Lieu : Waseda University (Tokyo) / Zoom

Address早稲田大学政治経済学術院〒169-­‐8050東京都新宿区西早稲田1-­‐6-­‐1、3号館6階604号室 Waseda University, School of Political Science and Economics, Building 3, 6F, room 604 Nishi­‐Waseda1­‐6­‐1,Shinjuku­‐ku,Tokyo〒169-­‐8050

Lien zoom : voir le programme ci-dessous

9:00-9:30 (France)/16:00-16:30 (Japan)

Cecile Laly (Visual Culture, Kyoto Seika University)

Introduction to the annual seminar

9:30-10:30 (France)/16:30-17:30 (Japan)

Pauline Beichen Yang (Contemporary Literary Studies, University of Tokyo)

Reconstructing the Ruin: Photography, Novel, and Japanese Modernity in A True Novel (本格小説, Honkaku Shōsetsu) by Mizumura Minae

Scattered throughout Mizumura Minae’s novel Honkaku shōsetsu (2002) are the captioned, page-­sized, monochrome photographs by architect and photographer Horiguchi Toyota. Featuring the architecture and nature of Karuizawa, these depopulated pictures contribute to the nostalgic narrative of modern Japan as a construction bound to be devoured by the passage of time. Unlike the theme of ruins, the medium of photography itself becomes a register of past reality that appears to be faithful and enduring. This echoes and buttresses the novel’s ambition to overcome an allegedly irreversible trajectory of world history with fiction, especially with a genre that revives modern Japanese literature. The artistic preservation of an endangered landscape of modern Japan fundamentally points to the reconstruction of melancholic national subjectivity in the postmodern present. A comparison with the incorporation of photography in W. G. Sebald’s novel Austerlitz (2001) reveals that, besides the identity crisis they share, Sebald’s work nonetheless suggests the opacity of photography, the elusive truth of history, and the viewers’ agency in remembering as imagining.


Cecile Laly
Cecile Laly is a Specially Appointed Lecturer at Kyoto Seika University. Speciallized in the history of Japanese photography, she is researching the representation of architecture in the work of Japanese photographers.
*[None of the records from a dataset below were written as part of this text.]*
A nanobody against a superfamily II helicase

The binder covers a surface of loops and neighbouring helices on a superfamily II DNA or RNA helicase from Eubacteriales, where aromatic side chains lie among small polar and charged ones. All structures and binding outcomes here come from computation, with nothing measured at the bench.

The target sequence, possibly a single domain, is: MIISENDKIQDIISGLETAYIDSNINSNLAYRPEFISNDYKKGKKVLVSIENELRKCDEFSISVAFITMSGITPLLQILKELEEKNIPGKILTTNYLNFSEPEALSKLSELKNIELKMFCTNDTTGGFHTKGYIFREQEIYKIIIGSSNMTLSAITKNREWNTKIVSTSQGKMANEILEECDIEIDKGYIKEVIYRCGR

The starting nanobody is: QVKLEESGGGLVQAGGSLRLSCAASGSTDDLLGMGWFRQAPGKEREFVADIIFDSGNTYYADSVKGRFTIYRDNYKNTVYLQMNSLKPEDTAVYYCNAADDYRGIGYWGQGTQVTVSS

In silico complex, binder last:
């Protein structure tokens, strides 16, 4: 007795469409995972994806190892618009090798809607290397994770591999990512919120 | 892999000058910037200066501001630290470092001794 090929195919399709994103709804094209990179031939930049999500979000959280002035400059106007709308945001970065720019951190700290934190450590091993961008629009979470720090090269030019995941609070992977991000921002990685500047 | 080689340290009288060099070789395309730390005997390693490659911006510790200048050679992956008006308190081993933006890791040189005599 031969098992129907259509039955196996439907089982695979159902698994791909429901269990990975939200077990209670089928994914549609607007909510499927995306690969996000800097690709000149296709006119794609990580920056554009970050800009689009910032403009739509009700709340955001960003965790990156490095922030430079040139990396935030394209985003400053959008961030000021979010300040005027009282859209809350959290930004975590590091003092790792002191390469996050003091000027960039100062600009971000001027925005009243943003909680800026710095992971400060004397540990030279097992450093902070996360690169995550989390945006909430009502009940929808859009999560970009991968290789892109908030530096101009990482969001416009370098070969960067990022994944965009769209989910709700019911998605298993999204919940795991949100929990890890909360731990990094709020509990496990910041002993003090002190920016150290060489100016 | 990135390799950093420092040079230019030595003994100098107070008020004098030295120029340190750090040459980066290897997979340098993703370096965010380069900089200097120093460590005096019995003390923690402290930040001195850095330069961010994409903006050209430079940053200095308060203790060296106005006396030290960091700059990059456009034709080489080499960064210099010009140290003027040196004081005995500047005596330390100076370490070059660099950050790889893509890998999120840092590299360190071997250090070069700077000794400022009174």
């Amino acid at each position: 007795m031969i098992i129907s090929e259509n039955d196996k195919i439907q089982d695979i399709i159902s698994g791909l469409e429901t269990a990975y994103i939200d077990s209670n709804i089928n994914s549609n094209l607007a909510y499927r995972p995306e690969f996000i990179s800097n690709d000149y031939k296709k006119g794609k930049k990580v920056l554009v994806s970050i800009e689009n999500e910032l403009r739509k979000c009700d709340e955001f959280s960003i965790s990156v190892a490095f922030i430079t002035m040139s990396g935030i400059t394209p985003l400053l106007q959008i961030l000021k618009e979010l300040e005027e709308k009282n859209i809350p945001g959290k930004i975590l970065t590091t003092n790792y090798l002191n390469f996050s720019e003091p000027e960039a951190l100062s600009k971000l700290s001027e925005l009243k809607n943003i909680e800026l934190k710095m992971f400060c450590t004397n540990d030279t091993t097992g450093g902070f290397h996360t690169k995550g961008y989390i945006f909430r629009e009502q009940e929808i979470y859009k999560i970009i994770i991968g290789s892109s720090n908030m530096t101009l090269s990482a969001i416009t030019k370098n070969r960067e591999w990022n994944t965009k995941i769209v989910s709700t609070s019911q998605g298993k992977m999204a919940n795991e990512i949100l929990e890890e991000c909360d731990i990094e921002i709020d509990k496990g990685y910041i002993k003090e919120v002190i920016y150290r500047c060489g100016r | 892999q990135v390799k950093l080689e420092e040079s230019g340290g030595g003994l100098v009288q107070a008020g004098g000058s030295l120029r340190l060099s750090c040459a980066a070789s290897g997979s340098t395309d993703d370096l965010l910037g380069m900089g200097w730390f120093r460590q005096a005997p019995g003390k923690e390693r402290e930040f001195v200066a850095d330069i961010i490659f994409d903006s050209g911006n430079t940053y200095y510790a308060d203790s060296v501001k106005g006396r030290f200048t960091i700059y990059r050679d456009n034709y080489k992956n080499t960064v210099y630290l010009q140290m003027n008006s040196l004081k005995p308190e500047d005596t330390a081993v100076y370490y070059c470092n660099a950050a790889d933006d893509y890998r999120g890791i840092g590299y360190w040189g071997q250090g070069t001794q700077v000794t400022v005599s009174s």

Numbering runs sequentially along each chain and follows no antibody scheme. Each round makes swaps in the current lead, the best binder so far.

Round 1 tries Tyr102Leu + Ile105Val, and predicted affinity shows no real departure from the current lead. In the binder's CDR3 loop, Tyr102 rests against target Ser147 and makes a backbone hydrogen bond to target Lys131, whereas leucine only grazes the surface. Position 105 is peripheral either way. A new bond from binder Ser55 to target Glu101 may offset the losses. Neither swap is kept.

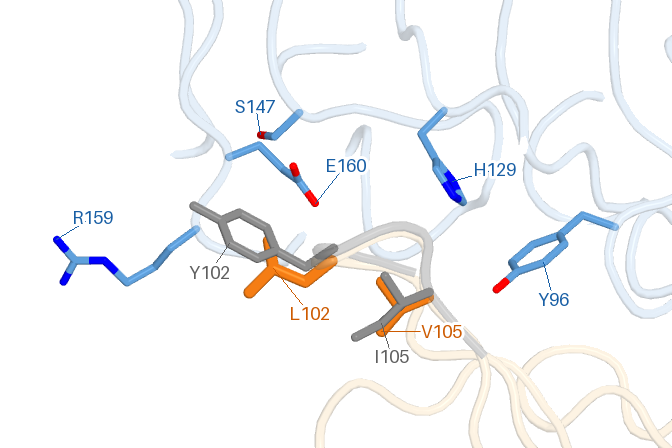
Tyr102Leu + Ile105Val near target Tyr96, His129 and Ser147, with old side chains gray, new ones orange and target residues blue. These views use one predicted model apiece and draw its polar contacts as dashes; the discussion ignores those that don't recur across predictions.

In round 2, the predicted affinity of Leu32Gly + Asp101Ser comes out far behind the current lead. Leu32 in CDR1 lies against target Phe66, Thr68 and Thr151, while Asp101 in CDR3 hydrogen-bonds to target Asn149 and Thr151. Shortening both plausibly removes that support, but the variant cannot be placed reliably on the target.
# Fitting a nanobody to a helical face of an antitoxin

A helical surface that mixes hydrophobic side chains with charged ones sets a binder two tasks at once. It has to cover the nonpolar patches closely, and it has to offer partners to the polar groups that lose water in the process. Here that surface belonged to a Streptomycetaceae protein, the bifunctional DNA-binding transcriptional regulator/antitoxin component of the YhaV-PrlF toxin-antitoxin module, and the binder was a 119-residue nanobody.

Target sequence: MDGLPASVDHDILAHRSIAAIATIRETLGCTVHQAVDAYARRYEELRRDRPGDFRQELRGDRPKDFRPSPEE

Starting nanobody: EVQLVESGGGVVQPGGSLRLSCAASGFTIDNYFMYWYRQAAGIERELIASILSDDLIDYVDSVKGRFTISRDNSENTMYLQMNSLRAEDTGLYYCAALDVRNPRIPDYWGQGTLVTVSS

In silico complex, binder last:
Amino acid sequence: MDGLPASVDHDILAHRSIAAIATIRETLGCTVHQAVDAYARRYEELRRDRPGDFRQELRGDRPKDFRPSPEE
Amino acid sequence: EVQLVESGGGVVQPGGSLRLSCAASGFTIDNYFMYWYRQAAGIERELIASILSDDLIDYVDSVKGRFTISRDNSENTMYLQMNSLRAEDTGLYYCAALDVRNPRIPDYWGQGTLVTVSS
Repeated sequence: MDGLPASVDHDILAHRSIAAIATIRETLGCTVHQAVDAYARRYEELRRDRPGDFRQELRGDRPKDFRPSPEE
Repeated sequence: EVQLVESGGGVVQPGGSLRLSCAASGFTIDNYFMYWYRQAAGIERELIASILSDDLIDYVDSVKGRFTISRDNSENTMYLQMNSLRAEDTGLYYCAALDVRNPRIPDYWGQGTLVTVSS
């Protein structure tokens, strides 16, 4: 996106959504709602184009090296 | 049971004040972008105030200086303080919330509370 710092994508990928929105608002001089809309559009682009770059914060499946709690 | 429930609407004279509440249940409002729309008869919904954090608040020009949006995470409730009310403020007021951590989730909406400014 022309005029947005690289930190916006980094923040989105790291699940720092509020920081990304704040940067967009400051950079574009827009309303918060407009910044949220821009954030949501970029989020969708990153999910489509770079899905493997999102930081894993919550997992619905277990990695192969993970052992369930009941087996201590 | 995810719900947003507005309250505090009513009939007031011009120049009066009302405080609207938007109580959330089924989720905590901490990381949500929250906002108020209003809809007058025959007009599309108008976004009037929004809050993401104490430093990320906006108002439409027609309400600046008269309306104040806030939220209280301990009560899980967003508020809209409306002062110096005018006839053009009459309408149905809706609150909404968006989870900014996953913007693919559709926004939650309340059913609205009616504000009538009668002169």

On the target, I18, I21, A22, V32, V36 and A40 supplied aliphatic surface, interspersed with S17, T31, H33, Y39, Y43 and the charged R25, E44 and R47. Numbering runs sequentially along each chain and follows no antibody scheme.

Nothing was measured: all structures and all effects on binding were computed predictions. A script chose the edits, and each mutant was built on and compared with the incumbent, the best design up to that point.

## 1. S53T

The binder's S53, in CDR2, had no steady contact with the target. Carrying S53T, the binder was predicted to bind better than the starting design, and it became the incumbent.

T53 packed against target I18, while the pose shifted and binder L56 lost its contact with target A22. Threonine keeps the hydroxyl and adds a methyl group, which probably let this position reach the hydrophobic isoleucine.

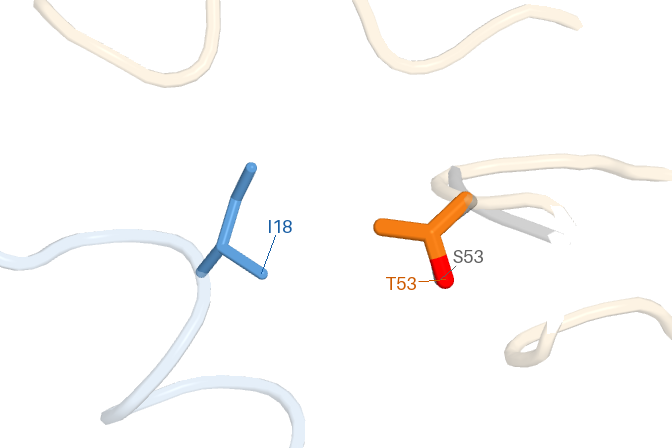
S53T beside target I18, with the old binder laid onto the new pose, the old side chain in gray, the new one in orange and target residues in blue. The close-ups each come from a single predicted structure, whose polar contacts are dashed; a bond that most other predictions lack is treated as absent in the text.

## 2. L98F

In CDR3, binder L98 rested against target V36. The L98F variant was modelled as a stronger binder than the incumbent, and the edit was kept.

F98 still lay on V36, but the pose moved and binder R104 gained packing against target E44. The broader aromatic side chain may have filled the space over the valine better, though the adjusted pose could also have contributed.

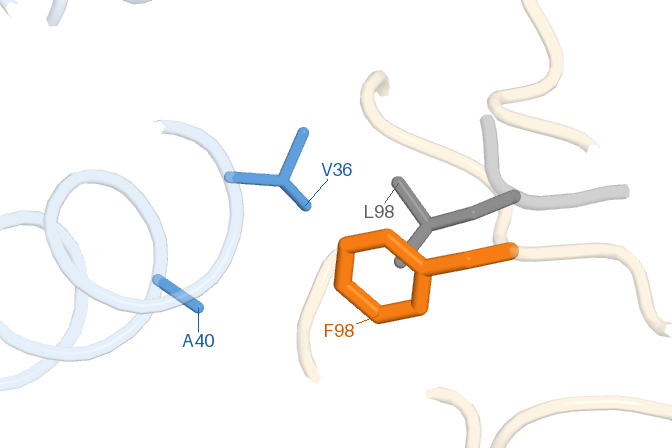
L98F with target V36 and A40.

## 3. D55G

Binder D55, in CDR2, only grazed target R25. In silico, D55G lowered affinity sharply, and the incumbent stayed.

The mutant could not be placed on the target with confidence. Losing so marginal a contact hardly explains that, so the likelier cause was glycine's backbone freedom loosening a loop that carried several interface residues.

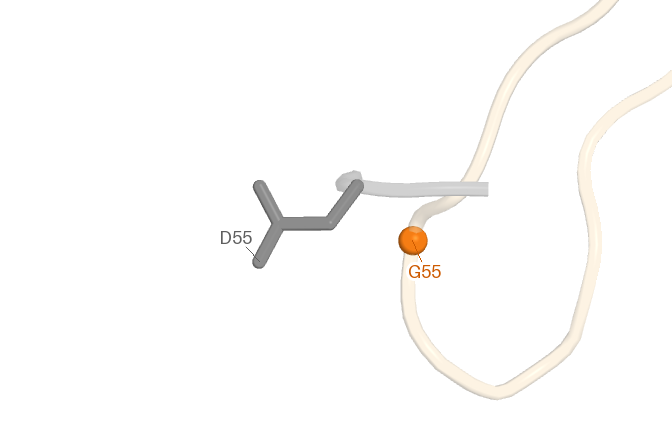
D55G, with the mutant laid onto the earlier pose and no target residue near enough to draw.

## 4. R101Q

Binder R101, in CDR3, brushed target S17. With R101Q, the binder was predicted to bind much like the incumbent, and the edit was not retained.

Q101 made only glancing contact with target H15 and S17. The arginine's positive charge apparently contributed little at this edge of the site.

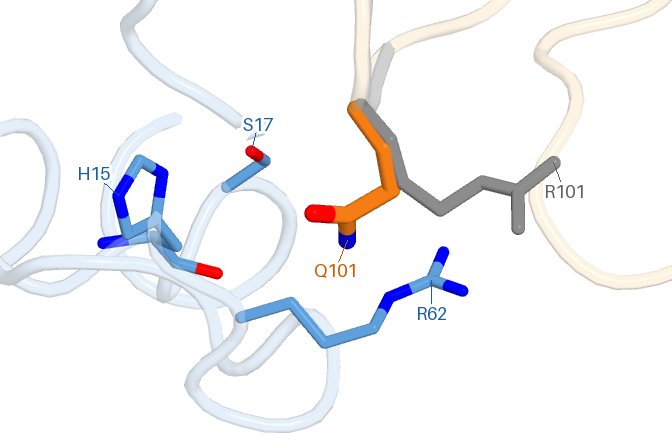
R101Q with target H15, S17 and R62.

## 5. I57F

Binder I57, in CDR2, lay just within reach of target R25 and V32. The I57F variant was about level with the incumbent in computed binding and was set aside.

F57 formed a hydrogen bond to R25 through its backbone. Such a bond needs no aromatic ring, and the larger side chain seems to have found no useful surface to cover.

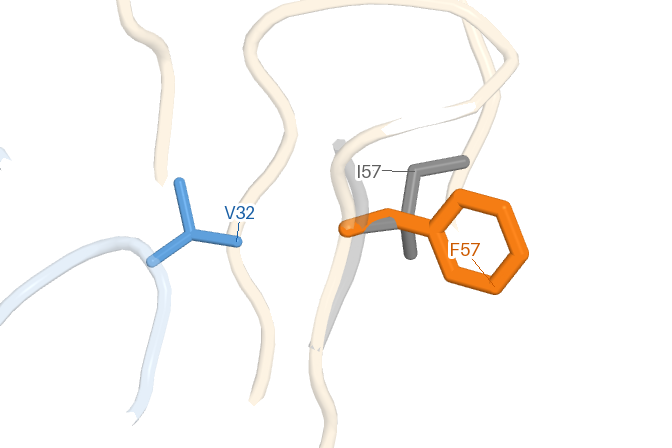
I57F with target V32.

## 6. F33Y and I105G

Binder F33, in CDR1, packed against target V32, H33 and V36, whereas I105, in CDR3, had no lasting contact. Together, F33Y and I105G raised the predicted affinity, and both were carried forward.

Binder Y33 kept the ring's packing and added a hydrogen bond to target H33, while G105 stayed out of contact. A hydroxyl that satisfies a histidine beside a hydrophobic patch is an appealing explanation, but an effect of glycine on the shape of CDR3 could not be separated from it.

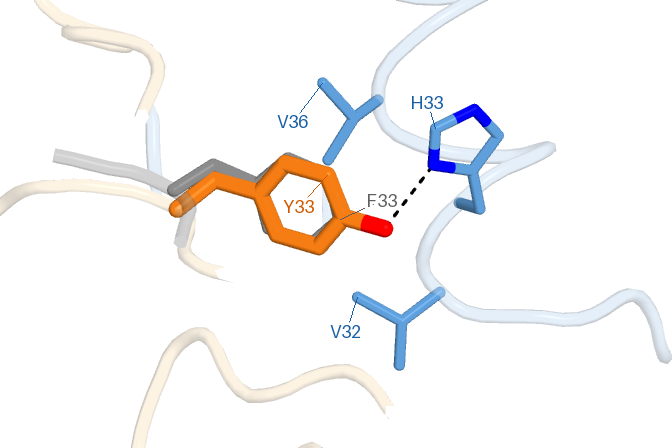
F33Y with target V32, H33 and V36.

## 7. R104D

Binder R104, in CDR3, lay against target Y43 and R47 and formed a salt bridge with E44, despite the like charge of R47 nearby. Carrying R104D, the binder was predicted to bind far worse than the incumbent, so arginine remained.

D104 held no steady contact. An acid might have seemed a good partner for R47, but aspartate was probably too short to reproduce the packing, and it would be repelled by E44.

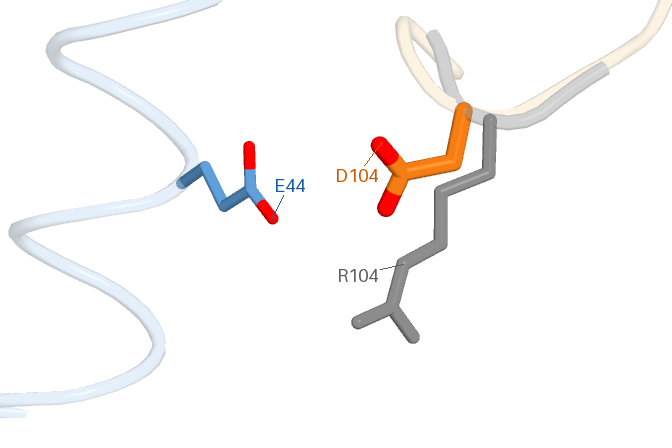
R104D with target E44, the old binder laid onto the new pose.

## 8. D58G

Among other texts, she published Photobooks dedicated to Gunkanjima: Random Personal Memories or Strategical Publications? (2020), and Photography. A new way of presenting Japanese architecture in the nineteenth century (2022).

Pauline Beichen Yang
Pauline Beichen Yang is a research student at the Department of Contemporary Literary Studies, University of Tokyo, currently studying the post-­Cold War afterlives of modern(ist) literature. Her master’s dissertations at Cambridge and Oxford looked respectively at Hayashi Fumiko’s travelogues in the 1930s and photography in Sebald and Mizumura’s novels.

Les interventions seront en anglais.